My Story
My Story
I don't remember the exact moment I knew I wanted to be a mom, but I was young - 5 years old at the most. I just know that I've known for most of my life that I wanted to be a mom. Aside from my family, it has been the one constant in my life. My work/jobs have changed and evolved over time, I never really was able to stay focused on any one job or topic for very long, so I sort of coasted through my work life. Always, in the back of my mind was the thought that I would be a stay-at-home mom that worked part-time (or more if needed) once I had kids.
I have always been nurturing, I babysat from the time it was allowed and babied my siblings. I mothered all the children in church and taught Sunday school when I was a teenager. When I was 16, I thought I wanted 12 kids! That changed over time to wanting 2 or 3, but the desire to have my own kids has never gone away. From babysitting to being my niece's guardian for a few summers to running a small daycare for a year, taking care of children has always been a part of my life and I just assumed it always would be.
I was diagnosed with PCOS when I was in my early 30's and told that it might be difficult to get pregnant. I didn't think much of it I guess, I knew there were different options out there for people experiencing infertility and I must have just assumed I would be able to try as many of them as I needed. Looking back, I may have been in denial, and I'm not sure I had all the available information about fertility and the different treatment options. I just thought that I would be one of the ones that just falls pregnant naturally anyway - without help.
I became involved with my husband when I was 34. Our courtship was short because we grew up in the same town and dated when we were teenagers. He has a daughter from a previous marriage, and he knew from day 1 that I wanted kids and was ok with it. We never used protection, and I've never been pregnant. We had some struggles early in our marriage and we didn't start looking into fertility treatments until I was 38 or 39. I can remember the day I had the hysterosalpingogram and the doctor told me that my tubes were clear. I ran out to the waiting area and hugged my sister. There were so many things I didn't realize you had to think about in relation to fertility and fertility treatments. I learned a lot over the next few years - one of them being that we couldn't afford the majority of the treatments. We could only afford IUI, without the extra hormone shots – and you might as well not even try without the hormone shots. I wasn’t ovulating even with Clomid. I kept hoping and praying I would fall pregnant naturally, even though my hormonal issues told me otherwise.

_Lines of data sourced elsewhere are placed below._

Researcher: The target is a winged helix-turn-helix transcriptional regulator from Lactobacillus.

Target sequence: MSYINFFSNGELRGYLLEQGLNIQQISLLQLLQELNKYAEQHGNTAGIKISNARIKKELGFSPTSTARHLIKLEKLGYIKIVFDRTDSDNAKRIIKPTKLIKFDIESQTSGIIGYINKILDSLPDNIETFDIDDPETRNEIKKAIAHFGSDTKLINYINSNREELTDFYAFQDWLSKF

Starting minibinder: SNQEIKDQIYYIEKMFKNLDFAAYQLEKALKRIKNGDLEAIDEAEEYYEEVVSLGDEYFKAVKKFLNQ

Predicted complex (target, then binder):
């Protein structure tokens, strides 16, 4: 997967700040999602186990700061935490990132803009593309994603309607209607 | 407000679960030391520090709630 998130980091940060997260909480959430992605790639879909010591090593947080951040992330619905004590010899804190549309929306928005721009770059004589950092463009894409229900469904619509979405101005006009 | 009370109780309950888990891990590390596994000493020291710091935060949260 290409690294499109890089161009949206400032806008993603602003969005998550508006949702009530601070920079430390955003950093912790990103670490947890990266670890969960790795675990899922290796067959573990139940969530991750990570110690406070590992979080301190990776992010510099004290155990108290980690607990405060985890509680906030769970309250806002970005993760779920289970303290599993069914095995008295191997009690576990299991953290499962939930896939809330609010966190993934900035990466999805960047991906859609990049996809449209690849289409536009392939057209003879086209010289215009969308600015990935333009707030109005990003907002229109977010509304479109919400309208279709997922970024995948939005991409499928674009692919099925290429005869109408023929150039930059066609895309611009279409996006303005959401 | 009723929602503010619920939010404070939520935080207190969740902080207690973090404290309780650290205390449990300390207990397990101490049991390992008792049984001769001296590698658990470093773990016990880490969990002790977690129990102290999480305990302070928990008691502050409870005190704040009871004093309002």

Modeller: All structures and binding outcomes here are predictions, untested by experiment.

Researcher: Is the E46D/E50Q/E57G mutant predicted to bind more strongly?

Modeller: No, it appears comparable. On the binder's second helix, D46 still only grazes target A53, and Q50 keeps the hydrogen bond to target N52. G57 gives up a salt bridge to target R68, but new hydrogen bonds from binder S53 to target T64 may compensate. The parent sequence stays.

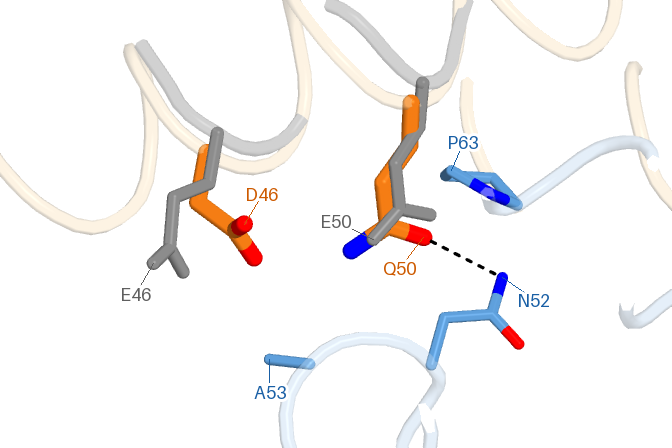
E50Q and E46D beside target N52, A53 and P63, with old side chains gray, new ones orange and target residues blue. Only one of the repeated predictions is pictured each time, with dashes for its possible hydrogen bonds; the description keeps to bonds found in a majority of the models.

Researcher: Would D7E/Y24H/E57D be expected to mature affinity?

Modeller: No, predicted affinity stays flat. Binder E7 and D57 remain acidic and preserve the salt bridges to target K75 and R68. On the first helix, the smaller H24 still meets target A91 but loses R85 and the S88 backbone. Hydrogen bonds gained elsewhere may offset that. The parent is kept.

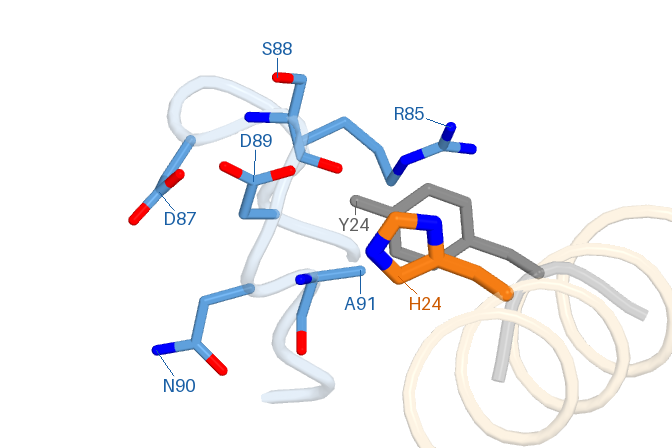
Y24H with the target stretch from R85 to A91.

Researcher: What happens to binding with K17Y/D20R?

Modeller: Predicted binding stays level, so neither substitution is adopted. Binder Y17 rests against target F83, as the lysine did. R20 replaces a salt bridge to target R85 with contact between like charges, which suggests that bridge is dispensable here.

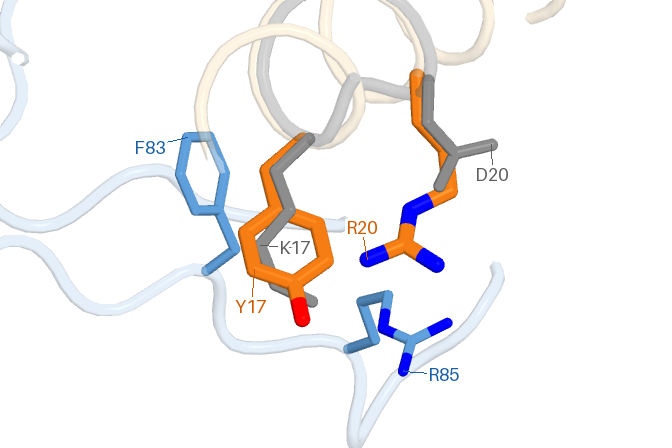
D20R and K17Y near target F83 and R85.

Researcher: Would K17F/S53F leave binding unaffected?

My line in the sand happened a couple years ago. We were on our way back from the funeral of my husband's uncle, and I was having a particularly horrible period and I just knew I couldn't keep living that way. My periods are often horribly painful and too long, causing me to be anemic. I am still waiting to have an ablation to hopefully deal with the periods, and there are days that I still hope that I will be one of the lucky few that falls pregnant naturally. I know that at my age a pregnancy could be dangerous, plus I have a couple other health issues that could cause complications with a pregnancy, but that hope to be a mom still hasn't gone completely away. I am just starting to deal with the grief of not having children, and so many days I feel like I'm either floundering or drowning. I am holding on to the hope that it will get better. I see glimmers of it now and then, so it helps me to keep going.